Noi comunisti abbiamo assunto dal Manifesto di Marx Engels una tesi del tutto erronea e non abbiamo la forza di metterla in discussione.
Prima lo facciamo e meglio è.
Può il "capitalismo" essere combattuto e/o abbattuto col permanere delle sue leggi e la sua forza? NO, NO, è ancora mille volte NO, perché o implode per le sue stesse leggi oppure continua finché esse lo sorreggono nella sua forza data dal M-D-M' e D-M-D'.
Il che vuol dire: estrazione di materie prime, produzione di merci, vendita di merci, riproduzione maggiorato di capitale, reinvestmenti, produzione, estrazione perciò di plusvalore e vendita di merci all'infinito.
Finché questa giostra è possibile non c' è nessuna possibilità di parlare di Comunismo o qualsivoglia alternativa al capitalismo anche se variamente definito.
Dobbiamo dunque rassegnarci al capitalismo come modello e movimento storico privo di fine? No è poi NO, perché tutto ciò che è movimento ha un inizio, uno sviluppo e una fine.
Il modo di produzione capitalistico ha imboccato l'ultima fase, quella che lo porterà al l'implosione.
Chi vivrà vedrà.
Michele Castaldo
Ora la domanda non è se sia possibile produrre senza produrre merci, ma in che modo potrebbe essere possibile abolire lo scambio quale fattore di produzione di valore che a sua volta è la produzione della maledetta "merce".
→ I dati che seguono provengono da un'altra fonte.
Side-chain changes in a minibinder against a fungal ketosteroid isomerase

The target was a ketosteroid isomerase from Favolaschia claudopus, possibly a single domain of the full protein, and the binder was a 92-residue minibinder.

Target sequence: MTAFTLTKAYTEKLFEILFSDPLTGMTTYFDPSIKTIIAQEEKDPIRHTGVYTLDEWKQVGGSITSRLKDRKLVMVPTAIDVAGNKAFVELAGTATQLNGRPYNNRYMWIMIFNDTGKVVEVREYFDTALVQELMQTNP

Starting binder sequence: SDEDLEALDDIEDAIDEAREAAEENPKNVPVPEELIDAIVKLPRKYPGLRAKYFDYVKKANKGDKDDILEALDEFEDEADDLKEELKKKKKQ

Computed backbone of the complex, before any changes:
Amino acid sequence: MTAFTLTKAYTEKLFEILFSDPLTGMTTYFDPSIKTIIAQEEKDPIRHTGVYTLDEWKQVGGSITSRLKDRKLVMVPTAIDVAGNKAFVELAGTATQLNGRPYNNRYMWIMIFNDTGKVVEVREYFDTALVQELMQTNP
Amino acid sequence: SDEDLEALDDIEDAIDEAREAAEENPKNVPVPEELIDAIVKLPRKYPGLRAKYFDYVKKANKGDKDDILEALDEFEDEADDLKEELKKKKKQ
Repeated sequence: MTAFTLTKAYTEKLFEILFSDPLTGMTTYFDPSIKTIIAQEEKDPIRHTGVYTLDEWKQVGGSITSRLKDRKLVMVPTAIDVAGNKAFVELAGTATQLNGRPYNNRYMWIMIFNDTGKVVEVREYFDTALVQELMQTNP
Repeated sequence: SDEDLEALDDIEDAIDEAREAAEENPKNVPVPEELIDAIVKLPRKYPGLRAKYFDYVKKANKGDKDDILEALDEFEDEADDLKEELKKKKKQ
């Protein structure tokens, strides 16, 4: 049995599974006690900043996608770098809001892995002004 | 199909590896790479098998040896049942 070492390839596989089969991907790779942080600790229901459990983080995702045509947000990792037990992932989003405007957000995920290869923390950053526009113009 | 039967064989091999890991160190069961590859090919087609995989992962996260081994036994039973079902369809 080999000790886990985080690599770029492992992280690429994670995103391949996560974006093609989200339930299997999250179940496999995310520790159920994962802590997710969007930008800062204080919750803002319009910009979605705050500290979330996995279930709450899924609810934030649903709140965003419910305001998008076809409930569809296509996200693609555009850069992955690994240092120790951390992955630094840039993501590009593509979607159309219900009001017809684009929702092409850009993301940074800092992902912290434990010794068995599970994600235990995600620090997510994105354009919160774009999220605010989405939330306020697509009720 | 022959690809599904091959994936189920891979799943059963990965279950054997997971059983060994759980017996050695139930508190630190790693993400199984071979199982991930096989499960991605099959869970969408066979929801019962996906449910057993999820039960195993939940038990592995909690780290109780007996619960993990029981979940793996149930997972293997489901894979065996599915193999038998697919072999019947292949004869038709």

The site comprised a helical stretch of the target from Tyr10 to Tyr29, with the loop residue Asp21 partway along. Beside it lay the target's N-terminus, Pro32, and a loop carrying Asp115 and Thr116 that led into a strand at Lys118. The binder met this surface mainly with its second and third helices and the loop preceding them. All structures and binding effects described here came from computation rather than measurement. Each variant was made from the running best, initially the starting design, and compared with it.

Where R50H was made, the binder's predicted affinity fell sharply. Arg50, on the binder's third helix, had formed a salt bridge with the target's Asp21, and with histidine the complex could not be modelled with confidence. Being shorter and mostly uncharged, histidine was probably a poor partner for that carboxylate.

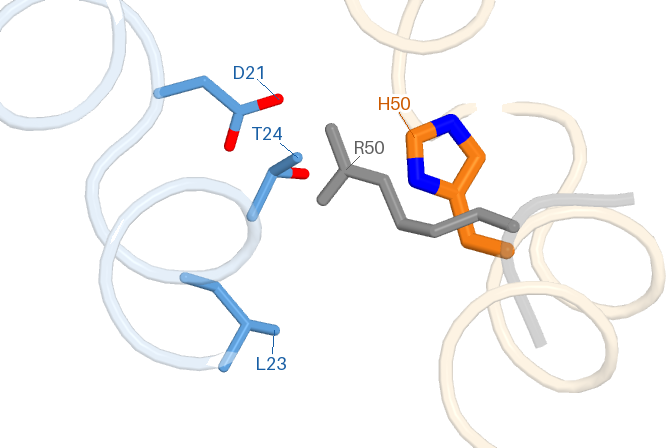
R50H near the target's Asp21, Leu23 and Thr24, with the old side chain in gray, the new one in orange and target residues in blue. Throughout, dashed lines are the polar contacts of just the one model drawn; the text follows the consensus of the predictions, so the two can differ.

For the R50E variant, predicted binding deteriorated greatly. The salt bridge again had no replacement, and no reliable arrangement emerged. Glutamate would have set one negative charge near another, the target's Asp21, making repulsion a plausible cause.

È questo il masso di granito duro da masticare. Perché l'uomo con l'esaurirsi del moto-modo di produzione per implosione - ormai avviato - sarà chiamato a decidere in che modo organizzare il suo rapporto con i mezzi di produzione evitando di riprodurre lo SCAMBIO.
Per quanto strano possa apparire questa è la questione che abbiamo di fronte. E.... scusate se è poco.
Michele Castaldo
Purtroppo nel secolo scorso parecchio "marxismo" e a cascata sindacalismo, hanno assunto il feticcio industriale separato dal tutto come super-feticcio ... ma era necessario passare per i disastri ecologici e l'inquinamento puntuale del territorio e intimo del vivente.
Le due nefaste conseguenze culturali sono:
l'acritica adesione/sottomissione dei lavoratori a qualunque paradigma industriale pur di "avere un posto di lavoro"
l'ecologismo piccolo borghese moralistico, infantilizzante che ci appioppa la "colpa" dei consumi evitando accuratamente qualsiasi critica radicale.
La questione "climatica" e l'adesione emotiva ad essa andrebbe ri-criticata come super-feticcio ad uso e consumo dei capitalisti.